I was in Wal-Mart looking for it.

“I don’t understand” said Nikki, “Why get her a Christmas present when she might not be here?”

I gave her a look of disgust and continued my search. She backed off and followed from a distance. After walking up and down the various aisles for forty-five minutes, there it sat on a shelf surrounded by the red and silver tinsel. It was beautiful. Two angels perched on the side with doves in their hands. One angel stood in the middle of the globe and glitter sparkled around it as if heaven’s rays dusted upon it t to say”this is it.” I grabbed the box it was in as if I touched it in the wrong place it would shatter. It was the most beautiful angel globe I had seen. After all, my Granny deserved only the best. Nikki, not saying a word, just shook her head at the cash register.

While wrapping the globe in my room. My mother entered and found Christmas paper and bows all over my floor. “Are you taking it to her today?” My mother said looking hopeful. “I figured I would wait for Christmas,” I replied. Changing the look of hope to a look of sorrow, my mother passed the barrier of the threshold children have on their rooms concerning their parents and sat on the bed.

“She may not be with us on Christmas day, Melinda”. I sat the red ribbon and scissors down on the floor beside my leg. Sitting there I stared off into space continuing to think of the many times I had crawled into my Granny’s bed in the middle of the night, sat on my knees beside her while praying for the next day to be better for everyone than the last, going to church and her showing me off to everyone she could talk to.

“She’s very sick, you know that.”

I turned to my mother and said, “She will be okay.”

Disappointed, ,my mother got up and walked to my door, turned around and said ”You will take that present to Baptist hospital today and you will tell your grandmother you love her. She asks about you constantly and you don’t have the common decency to go see her on her death bed... You are that woman’s world and everything in it.. I expected more from you.”

I said nothing and finished wrapping the globe with tears covering the paper.

I waited in the parking lot hesitating to approach the double doors. Five minutes after seven, I pressed the arrow button to the elevator to the third floor. I watched a married couple walk off the elevator with the smallest form of human life possible.

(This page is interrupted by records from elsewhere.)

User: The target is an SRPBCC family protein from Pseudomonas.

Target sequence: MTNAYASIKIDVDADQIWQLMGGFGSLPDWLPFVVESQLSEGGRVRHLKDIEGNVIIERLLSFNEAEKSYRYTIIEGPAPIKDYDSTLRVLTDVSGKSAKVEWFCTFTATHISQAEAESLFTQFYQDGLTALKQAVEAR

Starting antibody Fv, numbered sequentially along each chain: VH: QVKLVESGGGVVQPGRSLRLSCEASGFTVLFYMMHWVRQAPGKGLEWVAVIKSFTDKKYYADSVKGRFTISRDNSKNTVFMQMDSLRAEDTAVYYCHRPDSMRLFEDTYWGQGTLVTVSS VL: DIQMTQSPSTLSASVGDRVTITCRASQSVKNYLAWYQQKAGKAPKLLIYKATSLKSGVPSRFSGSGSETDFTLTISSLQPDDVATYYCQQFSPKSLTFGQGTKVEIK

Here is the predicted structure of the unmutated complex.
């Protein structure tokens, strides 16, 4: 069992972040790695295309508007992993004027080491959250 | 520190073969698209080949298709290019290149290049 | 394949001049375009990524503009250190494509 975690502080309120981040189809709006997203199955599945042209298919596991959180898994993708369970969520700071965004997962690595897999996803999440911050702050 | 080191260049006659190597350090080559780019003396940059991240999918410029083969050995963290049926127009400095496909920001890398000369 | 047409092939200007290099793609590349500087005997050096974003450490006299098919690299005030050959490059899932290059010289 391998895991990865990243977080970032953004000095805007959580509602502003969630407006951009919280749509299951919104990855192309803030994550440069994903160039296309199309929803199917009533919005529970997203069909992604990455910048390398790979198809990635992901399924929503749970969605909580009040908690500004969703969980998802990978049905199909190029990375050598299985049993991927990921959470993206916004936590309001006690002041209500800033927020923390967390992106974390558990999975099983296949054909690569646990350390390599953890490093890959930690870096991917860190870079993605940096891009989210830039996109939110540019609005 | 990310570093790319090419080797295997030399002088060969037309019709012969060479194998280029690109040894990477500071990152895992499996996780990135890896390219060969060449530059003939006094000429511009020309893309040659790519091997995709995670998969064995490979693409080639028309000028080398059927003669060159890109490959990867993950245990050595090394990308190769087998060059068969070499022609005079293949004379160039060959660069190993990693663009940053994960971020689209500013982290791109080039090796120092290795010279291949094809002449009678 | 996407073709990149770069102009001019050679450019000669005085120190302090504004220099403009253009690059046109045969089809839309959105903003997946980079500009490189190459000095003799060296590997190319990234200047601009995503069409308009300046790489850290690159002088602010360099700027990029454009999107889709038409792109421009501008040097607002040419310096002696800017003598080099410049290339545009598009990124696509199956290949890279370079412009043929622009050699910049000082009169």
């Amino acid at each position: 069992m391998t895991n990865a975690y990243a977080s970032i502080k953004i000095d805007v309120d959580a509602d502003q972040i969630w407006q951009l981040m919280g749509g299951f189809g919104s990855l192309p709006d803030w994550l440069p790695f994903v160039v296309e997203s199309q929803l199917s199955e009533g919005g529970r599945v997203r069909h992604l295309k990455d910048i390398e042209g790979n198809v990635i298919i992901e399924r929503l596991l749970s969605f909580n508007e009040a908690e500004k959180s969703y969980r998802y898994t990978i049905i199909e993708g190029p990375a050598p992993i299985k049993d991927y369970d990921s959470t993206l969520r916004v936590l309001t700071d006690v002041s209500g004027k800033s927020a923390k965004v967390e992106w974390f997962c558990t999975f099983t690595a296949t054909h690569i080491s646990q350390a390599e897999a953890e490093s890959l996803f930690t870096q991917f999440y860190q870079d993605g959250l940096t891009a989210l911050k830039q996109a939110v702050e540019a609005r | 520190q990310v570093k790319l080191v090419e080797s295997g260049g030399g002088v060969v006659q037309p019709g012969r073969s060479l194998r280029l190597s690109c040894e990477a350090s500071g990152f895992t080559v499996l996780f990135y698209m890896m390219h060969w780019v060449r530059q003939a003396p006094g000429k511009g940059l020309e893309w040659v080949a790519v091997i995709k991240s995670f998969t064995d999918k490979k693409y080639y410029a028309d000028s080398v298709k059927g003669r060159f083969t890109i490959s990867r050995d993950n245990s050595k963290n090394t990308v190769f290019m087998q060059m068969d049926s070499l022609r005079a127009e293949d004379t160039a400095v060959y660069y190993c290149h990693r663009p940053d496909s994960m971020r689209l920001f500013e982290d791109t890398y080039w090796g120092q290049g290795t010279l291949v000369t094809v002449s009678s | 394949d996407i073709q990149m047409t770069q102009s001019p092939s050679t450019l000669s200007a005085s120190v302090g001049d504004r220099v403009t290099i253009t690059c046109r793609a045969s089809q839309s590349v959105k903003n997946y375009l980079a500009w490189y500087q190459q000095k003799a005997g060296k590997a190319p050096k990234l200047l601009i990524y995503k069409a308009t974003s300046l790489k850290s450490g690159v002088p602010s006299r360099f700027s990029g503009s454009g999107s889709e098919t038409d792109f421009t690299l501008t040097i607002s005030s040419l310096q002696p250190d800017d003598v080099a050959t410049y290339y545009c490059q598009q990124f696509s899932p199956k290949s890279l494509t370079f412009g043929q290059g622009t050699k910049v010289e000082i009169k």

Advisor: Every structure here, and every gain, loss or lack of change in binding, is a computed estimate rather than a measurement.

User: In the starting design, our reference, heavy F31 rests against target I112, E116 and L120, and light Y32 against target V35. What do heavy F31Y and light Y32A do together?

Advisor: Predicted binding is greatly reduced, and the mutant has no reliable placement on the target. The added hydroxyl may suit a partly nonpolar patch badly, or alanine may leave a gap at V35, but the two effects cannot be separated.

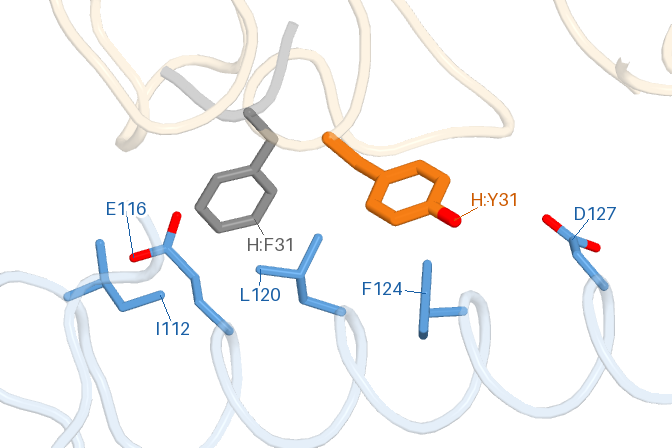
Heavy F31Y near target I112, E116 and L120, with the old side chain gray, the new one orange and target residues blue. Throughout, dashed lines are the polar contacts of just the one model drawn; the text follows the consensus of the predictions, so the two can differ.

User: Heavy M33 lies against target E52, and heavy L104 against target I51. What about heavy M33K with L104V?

A human so tiny, so vulnerable, and so full of life was born less than a day before I had arrived and I know they loved their child just as much, yet no more than I loved my Granny. But I knew I wouldn’t be leaving with my pride and joy.

I walked to the room 312. I stood in the doorway for a minute, soaking up the aroma of needles, mediciane and sheets of cleanliness. Present in hand, I slowly walked to find my Aunt Barbara hovered over my granny as if she was waiting for her to jump out of the bed. I knew this wasn’t going to happen because of the amount of morphine the doctor had her on but I always say that “wishful thinkin’ never hurt nobody.” I smiled at my Granny, encouraging her not to look upset as she did the last time I had seen her. I could tell she was looking at me even though she couldn’t move her head due to the medications the doctor had her on. Fighting the tears, I strained myself to move towards the left side of her bed. “She is too weak to open it herself” said my Aunt Barbara.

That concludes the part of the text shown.